Retired Air Force Col. Gene Gardner, who served at MacDill and helped launch the organization that would become Central Command, was a B-47 navigator at Little Rock Air Force Base. During the crisis, his bomb wing was ordered to move B-47s to airports in Memphis, Terre Haute, Ind., and Louisville, Ky.
He says the experience was marked by the unexpected. It began with ferrying a nuclear weapon to Kentucky. But the landing on a short runway at dusk in Louisville was troublesome.
"We didn't know the lights were out on the first 4,000 feet of the short runway and we stopped with the nose of the plane hanging over the end of the overrun," Gardner said
By then, there was more tension than usual, especially for crew members with family, said Gardner.
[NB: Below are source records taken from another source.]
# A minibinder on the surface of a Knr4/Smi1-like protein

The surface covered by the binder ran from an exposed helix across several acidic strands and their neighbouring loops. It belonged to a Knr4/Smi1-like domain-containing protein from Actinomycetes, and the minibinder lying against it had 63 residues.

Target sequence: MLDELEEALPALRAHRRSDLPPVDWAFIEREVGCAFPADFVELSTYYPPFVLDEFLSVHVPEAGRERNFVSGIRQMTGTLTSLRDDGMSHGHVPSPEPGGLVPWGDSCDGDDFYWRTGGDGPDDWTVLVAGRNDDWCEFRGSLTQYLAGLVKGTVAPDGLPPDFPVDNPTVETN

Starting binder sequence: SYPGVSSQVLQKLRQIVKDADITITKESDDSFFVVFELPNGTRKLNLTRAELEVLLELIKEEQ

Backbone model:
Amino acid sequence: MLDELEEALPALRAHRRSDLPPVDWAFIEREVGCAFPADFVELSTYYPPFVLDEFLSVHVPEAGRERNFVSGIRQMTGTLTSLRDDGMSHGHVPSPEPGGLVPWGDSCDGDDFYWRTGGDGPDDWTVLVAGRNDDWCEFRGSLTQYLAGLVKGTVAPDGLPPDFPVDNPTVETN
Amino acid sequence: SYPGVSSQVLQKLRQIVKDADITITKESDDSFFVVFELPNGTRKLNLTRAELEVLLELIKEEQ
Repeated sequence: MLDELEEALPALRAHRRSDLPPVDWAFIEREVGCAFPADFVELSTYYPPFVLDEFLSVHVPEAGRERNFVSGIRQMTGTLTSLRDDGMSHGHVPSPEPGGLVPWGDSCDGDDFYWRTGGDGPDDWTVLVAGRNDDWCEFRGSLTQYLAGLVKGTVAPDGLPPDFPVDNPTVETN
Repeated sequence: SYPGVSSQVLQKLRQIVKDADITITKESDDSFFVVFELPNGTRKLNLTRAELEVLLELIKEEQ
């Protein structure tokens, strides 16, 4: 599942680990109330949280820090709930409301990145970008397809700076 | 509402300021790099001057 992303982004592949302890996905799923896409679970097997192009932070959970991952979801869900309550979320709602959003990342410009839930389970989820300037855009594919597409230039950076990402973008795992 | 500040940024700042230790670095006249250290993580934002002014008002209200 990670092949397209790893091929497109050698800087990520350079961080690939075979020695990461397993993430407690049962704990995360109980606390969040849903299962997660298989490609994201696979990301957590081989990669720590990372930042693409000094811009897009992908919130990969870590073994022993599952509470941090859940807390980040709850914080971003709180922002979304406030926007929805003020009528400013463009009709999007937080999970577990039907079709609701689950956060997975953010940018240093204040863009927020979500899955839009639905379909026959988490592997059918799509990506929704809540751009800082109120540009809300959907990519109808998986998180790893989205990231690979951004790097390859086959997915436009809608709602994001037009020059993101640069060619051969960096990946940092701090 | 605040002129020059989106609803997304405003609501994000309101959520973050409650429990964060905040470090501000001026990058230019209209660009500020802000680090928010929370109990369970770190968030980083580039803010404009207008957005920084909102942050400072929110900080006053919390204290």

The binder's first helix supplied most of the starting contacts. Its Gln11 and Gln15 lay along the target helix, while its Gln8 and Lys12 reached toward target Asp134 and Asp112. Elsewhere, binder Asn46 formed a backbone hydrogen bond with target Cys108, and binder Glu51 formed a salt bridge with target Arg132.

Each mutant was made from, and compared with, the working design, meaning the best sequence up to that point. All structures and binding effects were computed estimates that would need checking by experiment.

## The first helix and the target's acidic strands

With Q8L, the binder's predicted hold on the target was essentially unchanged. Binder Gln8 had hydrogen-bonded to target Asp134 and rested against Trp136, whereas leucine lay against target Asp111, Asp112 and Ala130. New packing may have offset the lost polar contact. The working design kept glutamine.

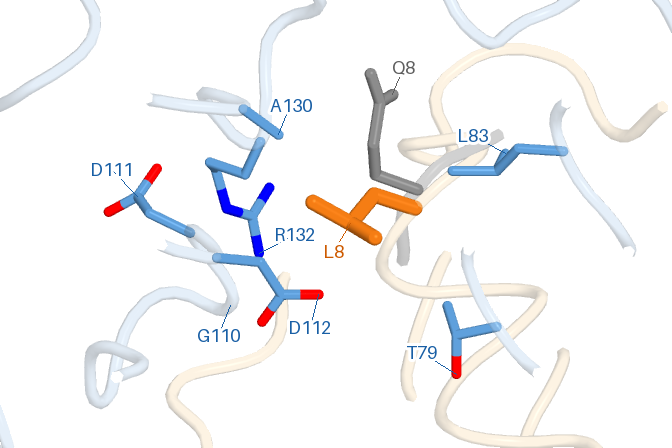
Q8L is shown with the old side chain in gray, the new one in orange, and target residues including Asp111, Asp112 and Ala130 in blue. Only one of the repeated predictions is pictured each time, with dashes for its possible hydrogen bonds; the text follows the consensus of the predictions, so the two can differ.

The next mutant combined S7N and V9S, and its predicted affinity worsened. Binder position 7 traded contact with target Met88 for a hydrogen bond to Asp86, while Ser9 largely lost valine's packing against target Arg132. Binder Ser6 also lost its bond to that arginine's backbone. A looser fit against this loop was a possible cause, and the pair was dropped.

"We were part of the follow-on force," he said. "We wondered what would be left after missiles and tactical air and B-52s on airborne alert struck.
"But everyone performed quite well. With SAC training it was business as usual; you lived and died by the checklist. Not having an accident was no accident."
"Then some crazy started shooting at our airplanes and our guards fired back. We had to inspect the airplanes as best we could to be sure they had not been hit."
Other bases reported incidents that crews kept short of disaster, despite nuclear weapon loads.
A B-47 from Plattsburgh Air Force Base in New York lost two of its six jet engines on final approach after a three and a half-minute flight to Burlington International Airport in Vermont.
The plane landed so hard it snapped off a fuselage collar of jet-assisted takeoff rockets, six of which ignited and went through a hangar, a 380th Bomb Wing history stated.
The dozen B-47s that relocated from Pease Air Force Base in New Hampshire to Boston's Logan Airport sank into holes their heavy weight created in taxiways where they were parked, an interview by the Center for Military History and Strategic Analysis revealed.
And a group of demonstrators threatened to get onto the seaside airport from dinghys and rowboats.
"This flotilla of flower children were bound to lay down in front of the airplane," Col. Ross Schmoll said in an interview with Virginia Military Institute professor Eric Osborne published online.
However, the Air Police had brought their police dogs with them, which sent the protestors scurrying back to their water craft, Schmoll said.
"Their alternative was unthinkable because they would have had to shoot" to protect the nuclear weapons," he said.
By Oct. 25, 1962, MacDill's tarmacs were packed with 221 aircraft — reconnaissance jets, fighter-bombers and tankers.
Hawk and Nike Hercules missiles were rushed to south Florida to defend against Russian bombers based in Cuba. Soldiers contended with snakes, alligators and insects, and — when a commander ignored a local farmer's warning — flooding at a Nike site at the main entrance to Everglades National Park.
There wasn't enough security to equip the Nike Hercules with nuclear warheads at the temporary sites, so the soldiers concocted a ruse to fool Soviet satellites. They placed fake, red sleeves on the tips of the missiles, similar to those used on Nikes with nuclear warheads at other U.S. sites, said Charles Carter, a Nike veteran.
"I can tell you those guys put in long hard hours, never complained other than normal bellyaching," said Jay Dresser, an Army first lieutenant in charge of assembling missiles shipped in by truck from depots in Colorado and Alabama. "I would say that 99 percent of the men knew they had a job to do and did it well."
Scott D. Sagan, a political science professor at Stanford University, said people worked hard, worked late and served their country well during the Cuban Missile Crisis.
"There were a number of cases when people took actions they believed were fully within the scope of their authority and created risks perhaps uncalled for and not approved," Sagan said. "But the vast majority of lower level officers performed with great skill and discipline during the 13 days of severe crisis."